When he eventually cut her off, sometime after the insistence for a third streamline jet, she turned vicious. Her cruel words knew no bounds, and she would attack every exposed inch of vulnerability she could find. Nothing was off limits. She’d insult his work ethic, his appearance, his virility, his performance, and even his success, using his deepest secrets and fears to break him in ways only a trusted wife could manage.
But she didn’t break him. She scarred him and gave him a decent mind fuck, screwing with his confidence so much that when it came time to fucking his own wife, even the act itself left him feeling like less of a man.
“We’re over,” he eventually told her one night when he’d been unable to get hard. “I can’t do this anymore, Tara. You don’t want me.”
Her concern had shifted, morphing from worry to rage, then into something cold. “You don’t get to decide when we’re over, Gage. This is a marriage. It’s a partnership.”
“Tara,” he’d pleaded with her, exhausted with the charade. “We have to call it. This hasn’t been a healthy marriage for some time. Don’t you want to be happy?”
She scoffed. “I’d be happy if you’d do as I ask. But you only care about yourself!”

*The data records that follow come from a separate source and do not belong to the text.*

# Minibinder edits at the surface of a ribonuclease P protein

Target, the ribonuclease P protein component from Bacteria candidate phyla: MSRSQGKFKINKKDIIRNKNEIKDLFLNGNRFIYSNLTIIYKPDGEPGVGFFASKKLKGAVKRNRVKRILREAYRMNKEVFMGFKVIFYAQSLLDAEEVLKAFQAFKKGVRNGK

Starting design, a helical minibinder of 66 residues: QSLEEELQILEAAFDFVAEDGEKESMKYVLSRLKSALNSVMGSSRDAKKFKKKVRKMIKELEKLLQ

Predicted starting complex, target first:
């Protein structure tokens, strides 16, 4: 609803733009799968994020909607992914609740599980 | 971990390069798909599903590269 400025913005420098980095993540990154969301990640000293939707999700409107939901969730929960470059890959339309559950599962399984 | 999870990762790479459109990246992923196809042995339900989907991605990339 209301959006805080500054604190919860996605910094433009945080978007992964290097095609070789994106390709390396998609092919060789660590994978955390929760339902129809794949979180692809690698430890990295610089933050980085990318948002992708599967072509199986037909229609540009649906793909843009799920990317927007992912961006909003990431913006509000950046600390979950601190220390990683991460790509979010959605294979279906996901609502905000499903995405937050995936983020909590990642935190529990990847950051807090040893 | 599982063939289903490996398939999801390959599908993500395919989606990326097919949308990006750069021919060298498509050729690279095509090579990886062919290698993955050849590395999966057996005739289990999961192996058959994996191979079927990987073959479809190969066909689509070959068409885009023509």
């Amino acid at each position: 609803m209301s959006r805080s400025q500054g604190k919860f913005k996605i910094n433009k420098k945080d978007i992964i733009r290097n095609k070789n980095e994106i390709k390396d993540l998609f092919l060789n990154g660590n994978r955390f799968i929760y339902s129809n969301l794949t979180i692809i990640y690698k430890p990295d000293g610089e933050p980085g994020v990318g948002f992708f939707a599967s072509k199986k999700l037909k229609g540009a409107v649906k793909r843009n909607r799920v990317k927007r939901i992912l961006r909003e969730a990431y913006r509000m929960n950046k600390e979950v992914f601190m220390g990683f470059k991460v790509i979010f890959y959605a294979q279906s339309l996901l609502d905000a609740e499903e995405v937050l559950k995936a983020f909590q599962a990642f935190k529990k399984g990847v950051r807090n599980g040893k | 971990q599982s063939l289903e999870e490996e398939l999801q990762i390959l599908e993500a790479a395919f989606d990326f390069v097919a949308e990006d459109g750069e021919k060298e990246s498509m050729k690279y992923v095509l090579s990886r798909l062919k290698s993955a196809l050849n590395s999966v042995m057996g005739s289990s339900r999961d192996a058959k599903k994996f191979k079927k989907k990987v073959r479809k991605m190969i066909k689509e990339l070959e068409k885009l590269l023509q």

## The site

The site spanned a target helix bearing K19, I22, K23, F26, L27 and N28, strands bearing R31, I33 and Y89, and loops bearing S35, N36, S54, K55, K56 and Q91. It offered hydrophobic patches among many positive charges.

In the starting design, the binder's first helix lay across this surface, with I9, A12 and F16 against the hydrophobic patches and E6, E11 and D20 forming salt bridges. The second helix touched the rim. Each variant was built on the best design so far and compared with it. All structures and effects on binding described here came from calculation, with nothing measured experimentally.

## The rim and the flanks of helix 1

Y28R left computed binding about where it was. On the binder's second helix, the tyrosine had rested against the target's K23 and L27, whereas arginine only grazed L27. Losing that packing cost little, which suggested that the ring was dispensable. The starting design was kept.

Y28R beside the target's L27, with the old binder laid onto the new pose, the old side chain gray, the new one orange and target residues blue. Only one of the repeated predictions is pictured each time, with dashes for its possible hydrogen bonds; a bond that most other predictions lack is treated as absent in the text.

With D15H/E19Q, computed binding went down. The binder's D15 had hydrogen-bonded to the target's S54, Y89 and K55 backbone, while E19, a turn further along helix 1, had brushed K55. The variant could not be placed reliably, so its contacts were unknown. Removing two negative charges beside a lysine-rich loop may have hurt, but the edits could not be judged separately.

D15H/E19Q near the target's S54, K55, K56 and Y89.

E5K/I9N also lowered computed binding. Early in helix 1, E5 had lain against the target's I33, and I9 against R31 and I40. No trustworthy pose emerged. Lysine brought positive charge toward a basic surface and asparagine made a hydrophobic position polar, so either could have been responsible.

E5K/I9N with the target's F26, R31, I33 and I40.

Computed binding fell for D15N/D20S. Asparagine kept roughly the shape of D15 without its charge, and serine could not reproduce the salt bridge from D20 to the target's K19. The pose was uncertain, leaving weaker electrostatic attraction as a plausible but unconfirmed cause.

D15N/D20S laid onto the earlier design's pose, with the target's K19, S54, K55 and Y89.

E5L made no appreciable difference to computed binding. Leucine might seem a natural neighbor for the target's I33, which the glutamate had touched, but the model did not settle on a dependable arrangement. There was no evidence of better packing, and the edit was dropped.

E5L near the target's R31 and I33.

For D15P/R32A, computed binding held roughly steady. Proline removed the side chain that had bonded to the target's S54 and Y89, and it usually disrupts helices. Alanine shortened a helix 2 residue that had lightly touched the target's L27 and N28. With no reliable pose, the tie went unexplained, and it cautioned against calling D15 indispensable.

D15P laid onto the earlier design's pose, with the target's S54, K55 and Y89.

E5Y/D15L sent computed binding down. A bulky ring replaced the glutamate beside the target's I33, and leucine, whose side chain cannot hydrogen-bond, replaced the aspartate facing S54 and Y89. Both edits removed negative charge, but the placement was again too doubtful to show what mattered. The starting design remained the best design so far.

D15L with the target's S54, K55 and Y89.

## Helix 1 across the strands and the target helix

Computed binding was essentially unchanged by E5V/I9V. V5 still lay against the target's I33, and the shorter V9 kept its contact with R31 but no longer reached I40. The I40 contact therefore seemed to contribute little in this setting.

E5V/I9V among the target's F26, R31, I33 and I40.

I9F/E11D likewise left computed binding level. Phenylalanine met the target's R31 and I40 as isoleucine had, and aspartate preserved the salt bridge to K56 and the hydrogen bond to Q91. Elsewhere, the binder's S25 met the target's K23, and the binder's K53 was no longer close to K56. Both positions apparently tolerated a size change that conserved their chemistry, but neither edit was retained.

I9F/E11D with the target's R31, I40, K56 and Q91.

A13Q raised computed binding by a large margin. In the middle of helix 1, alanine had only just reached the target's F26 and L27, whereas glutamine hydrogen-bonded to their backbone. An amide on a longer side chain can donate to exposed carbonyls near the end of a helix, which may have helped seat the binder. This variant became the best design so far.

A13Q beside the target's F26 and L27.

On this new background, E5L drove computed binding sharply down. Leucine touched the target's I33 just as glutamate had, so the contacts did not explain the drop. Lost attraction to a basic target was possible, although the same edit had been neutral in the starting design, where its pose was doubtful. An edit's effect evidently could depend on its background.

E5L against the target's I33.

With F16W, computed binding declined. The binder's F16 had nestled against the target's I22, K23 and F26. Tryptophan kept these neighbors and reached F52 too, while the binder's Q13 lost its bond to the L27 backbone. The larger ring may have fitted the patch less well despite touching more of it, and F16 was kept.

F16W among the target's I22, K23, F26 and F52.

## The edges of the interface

“That’s not true. I love you, but sometimes, I wonder if you love me.”
Then she shifted her argument, bringing up some insecurity from her past, and shaping into vulnerable tenderness. “Don’t do this, Gage. Don’t leave me. I do love you. Remember how it used to be, how hot we were? Remember Hayman Island and how we never left the bed?”
She would actually convince him a spark still burned in the fallen embers, but her betrayals and mental abuse ran too deep. When he’d recall her cutting words, he’d lose his passion and pull back, and the true her would show up.
“Jesus, what’s wrong with you? Maybe you don’t even like women… You’re just better alone. You don’t know how to have a family that’s why God never gave you one. You’re cold…”
Opening a new text to his attorney, he instructed him to go at her hard and end this once and for all. He just wanted to cut away this part of his life, like the cancer it was. But Tara knew how much he was worth, and she wouldn’t leave without her fair share.
“So now you’re fucking some little skank from Chicago,” she’d accused, the moment she heard from her sister. “I always knew you were a cheater.”
“Tara, there’s only one adulterer in this marriage and it isn’t me. Do you really want to bring fidelity into it? We’ve been sleeping in sperate rooms since I filed.”
“I’m throwing all your shit out. This is my house! Do you hear me? Mine! Go live with your little whore!”
There had been no getting through to her. It didn’t matter that he’d been trying to finalize the divorce for months and completely transparent with her about his intentions. Nor did it matter that she’d cheated on him God knew how many times. All that mattered was that they negotiate this nightmare to the end, so he could move on.
Pulling away from the property, he drove back to the motel. Jasper Falls was growing on him. Despite its redneck feel and almost hostile welcome, there was something charming about it. The older locals seemed reluctant for the revitalization, but the younger generation accepted the inevitable. Except the lumberjacks.
Gage knew there would be no going against a setup like McCullough Lumber. The company was generations old and the lifeblood of the entire town. He’d have to come to some sort of deal with them, if he truly planned to build here, but it would be up to the team to honor those terms. Sometimes he felt like the only honest person doing business anymore.